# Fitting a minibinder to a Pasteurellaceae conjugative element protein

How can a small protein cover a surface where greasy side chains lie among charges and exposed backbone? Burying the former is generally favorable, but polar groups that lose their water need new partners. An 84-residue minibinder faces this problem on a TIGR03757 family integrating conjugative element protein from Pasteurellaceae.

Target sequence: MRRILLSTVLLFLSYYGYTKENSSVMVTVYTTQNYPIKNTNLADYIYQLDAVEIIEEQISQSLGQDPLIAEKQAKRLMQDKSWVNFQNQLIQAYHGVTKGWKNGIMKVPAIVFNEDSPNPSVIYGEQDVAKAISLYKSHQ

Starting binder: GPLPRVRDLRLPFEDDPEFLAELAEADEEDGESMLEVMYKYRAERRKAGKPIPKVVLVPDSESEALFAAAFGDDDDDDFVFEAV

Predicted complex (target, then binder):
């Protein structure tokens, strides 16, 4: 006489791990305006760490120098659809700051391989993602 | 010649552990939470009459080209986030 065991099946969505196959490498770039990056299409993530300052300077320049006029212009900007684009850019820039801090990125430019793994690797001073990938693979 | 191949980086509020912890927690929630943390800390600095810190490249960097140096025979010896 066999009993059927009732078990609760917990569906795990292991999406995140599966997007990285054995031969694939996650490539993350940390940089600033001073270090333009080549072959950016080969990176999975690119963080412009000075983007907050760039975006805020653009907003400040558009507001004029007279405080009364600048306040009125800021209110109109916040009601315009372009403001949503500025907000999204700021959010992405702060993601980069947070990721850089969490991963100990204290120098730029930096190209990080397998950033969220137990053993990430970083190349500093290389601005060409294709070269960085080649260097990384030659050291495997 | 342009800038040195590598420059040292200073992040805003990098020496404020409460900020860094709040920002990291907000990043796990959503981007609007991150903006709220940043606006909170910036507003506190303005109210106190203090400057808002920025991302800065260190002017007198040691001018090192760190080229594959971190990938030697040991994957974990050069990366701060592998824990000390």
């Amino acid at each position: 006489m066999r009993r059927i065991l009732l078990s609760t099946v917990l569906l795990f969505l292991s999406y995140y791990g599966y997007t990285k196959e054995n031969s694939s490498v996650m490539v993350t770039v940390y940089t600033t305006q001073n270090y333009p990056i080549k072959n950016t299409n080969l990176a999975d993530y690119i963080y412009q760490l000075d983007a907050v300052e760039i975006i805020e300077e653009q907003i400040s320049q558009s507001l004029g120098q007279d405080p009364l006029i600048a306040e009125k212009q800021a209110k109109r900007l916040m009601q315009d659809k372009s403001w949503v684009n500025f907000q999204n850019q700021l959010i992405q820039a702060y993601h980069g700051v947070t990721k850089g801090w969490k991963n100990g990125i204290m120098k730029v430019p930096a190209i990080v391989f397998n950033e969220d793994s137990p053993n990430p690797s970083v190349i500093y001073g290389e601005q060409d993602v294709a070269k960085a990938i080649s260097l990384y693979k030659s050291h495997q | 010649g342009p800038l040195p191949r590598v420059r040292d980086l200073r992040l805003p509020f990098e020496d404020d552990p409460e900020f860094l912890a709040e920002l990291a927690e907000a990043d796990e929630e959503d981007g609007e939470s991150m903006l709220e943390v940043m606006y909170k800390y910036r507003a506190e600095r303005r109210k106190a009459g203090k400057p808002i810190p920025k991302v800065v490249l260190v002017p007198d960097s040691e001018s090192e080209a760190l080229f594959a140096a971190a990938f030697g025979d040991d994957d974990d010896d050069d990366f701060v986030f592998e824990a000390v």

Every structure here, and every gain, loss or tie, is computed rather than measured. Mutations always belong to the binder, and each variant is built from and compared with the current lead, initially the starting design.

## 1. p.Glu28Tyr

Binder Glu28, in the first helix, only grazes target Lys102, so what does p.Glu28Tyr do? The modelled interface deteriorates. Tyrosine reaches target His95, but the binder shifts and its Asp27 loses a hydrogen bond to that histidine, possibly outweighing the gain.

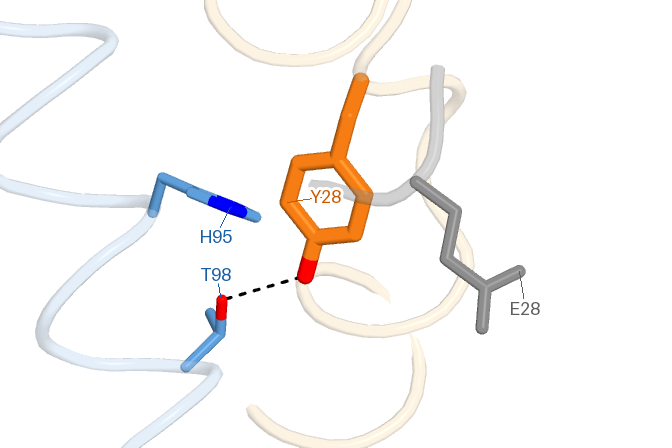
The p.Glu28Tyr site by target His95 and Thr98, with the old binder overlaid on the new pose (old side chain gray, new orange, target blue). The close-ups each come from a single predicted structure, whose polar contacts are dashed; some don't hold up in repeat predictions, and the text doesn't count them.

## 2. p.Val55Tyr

________________________

DIRECTIONS =
Report the number of lines of the listing above that hold the string "Pasteurellaceae", with no other text.

PROBLEM SOLUTION =
2